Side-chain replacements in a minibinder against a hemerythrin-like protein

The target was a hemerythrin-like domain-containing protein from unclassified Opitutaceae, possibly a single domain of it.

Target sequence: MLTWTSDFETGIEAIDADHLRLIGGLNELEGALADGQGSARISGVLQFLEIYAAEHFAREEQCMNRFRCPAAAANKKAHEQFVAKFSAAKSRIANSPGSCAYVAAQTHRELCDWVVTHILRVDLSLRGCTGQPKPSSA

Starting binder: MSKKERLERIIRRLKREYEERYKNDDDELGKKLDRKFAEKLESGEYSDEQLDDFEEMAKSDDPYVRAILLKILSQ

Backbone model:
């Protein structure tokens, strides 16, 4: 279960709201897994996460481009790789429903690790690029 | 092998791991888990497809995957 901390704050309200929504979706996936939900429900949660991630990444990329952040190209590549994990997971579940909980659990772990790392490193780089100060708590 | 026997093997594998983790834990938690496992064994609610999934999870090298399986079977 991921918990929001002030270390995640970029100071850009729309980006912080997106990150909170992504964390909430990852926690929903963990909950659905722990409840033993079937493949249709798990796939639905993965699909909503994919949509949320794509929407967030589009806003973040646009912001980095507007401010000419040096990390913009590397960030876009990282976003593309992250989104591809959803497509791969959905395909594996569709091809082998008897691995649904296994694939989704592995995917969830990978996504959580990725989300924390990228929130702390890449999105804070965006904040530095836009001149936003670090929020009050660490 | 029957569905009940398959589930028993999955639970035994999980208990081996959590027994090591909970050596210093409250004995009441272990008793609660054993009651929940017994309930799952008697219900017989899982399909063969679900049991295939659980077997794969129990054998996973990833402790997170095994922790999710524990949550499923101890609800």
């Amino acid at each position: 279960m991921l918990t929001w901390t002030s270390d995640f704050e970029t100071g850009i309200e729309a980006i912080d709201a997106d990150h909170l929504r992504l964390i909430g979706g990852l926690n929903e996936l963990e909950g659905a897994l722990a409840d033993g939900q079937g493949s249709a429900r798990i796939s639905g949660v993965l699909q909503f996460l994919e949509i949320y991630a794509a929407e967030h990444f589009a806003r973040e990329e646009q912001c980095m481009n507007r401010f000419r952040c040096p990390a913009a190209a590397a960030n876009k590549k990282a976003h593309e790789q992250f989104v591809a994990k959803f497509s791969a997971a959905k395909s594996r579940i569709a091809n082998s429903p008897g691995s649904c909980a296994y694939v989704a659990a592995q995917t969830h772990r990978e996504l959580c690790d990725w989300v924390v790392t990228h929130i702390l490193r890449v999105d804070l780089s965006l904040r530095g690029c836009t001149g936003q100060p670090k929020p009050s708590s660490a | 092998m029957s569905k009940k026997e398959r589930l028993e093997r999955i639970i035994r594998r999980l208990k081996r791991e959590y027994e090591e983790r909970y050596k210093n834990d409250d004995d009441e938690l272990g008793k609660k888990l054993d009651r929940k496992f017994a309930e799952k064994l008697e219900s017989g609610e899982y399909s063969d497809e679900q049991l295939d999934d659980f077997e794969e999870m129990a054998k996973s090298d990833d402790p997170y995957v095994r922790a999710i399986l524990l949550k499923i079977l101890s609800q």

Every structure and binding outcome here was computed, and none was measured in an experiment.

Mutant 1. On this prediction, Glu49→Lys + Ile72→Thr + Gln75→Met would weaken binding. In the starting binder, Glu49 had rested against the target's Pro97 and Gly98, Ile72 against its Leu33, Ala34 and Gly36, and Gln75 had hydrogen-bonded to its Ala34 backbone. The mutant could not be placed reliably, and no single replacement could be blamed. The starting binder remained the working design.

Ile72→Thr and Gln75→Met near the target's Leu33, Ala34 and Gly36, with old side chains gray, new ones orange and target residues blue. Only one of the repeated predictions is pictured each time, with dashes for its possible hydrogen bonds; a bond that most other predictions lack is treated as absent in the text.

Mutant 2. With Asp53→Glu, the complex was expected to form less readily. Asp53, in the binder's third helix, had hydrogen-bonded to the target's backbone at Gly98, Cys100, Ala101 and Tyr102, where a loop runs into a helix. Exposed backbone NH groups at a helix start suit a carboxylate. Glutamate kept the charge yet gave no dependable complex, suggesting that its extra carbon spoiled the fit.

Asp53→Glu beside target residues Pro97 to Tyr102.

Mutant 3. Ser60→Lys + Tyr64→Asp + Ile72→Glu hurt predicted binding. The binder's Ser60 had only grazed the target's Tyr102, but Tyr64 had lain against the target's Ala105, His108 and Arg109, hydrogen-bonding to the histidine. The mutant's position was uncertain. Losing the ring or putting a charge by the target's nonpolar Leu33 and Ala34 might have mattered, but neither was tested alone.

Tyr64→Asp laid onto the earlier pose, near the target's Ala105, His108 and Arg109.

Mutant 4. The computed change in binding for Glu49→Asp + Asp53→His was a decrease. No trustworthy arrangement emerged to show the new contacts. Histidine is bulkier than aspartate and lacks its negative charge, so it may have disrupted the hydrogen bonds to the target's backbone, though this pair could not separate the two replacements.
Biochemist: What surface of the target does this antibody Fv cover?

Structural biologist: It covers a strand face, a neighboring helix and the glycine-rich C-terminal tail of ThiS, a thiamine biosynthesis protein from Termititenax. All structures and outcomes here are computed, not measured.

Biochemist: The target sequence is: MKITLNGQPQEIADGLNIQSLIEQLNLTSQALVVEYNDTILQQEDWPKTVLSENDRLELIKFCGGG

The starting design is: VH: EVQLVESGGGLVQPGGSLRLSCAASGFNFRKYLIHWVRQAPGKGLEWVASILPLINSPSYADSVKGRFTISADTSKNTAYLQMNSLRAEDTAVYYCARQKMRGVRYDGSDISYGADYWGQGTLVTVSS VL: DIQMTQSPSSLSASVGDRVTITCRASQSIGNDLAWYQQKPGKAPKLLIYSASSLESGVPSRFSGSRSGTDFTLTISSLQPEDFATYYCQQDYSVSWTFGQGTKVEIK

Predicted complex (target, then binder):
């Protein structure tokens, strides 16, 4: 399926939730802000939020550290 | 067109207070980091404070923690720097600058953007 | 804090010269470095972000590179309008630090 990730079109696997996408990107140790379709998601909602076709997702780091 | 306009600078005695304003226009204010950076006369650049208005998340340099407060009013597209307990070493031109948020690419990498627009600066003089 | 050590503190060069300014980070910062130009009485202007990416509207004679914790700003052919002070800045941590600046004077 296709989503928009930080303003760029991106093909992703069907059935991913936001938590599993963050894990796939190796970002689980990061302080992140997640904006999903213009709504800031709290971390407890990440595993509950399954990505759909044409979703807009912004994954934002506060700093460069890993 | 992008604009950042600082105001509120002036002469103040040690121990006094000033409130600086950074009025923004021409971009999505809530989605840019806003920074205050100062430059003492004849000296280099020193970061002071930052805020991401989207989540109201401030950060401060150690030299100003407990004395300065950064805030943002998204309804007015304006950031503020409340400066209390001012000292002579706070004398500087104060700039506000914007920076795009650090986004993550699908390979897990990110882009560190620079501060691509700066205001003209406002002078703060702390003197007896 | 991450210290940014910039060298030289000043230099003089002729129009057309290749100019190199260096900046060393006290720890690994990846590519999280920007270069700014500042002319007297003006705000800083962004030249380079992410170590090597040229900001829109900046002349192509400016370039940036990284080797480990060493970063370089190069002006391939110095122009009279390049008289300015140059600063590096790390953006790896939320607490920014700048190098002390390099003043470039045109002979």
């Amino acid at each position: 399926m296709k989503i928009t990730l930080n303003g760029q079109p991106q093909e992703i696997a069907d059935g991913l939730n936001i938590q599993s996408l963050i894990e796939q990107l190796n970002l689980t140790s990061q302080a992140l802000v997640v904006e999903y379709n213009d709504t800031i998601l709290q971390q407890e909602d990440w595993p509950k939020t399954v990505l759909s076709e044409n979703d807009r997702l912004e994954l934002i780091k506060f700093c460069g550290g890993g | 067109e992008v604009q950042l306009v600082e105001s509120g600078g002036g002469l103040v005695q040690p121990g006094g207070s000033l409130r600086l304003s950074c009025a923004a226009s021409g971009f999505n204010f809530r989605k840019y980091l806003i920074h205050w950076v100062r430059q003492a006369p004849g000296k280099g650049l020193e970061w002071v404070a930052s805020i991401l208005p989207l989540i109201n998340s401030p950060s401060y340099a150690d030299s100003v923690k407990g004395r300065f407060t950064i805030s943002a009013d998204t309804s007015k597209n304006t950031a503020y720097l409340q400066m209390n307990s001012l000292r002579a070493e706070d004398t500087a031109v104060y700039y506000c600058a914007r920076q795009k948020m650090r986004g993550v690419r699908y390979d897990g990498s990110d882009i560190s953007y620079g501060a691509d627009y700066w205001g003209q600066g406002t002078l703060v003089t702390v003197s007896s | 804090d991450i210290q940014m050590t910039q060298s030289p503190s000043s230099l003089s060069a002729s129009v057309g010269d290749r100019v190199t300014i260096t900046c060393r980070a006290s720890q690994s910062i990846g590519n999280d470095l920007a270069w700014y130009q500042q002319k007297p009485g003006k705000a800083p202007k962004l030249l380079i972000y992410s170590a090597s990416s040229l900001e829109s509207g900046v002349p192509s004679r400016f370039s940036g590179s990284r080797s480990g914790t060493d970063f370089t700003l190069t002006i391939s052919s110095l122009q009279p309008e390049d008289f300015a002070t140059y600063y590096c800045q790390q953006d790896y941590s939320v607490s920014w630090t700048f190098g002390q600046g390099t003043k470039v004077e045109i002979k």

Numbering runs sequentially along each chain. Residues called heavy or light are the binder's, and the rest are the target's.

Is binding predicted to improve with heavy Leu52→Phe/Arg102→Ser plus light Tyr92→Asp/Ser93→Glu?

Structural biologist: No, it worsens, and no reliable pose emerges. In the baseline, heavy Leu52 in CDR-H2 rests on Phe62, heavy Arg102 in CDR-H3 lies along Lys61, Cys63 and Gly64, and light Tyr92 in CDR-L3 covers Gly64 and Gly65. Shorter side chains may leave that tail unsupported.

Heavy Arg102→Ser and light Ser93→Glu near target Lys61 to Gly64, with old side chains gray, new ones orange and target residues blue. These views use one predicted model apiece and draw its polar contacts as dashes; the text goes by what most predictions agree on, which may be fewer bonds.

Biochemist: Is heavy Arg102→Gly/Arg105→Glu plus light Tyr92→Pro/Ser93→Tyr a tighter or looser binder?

====

▶ TASK:
Some lines of the records may contain the string "Biochemist". State how many do, as a number alone.

▶ SOLVED PROBLEM:
3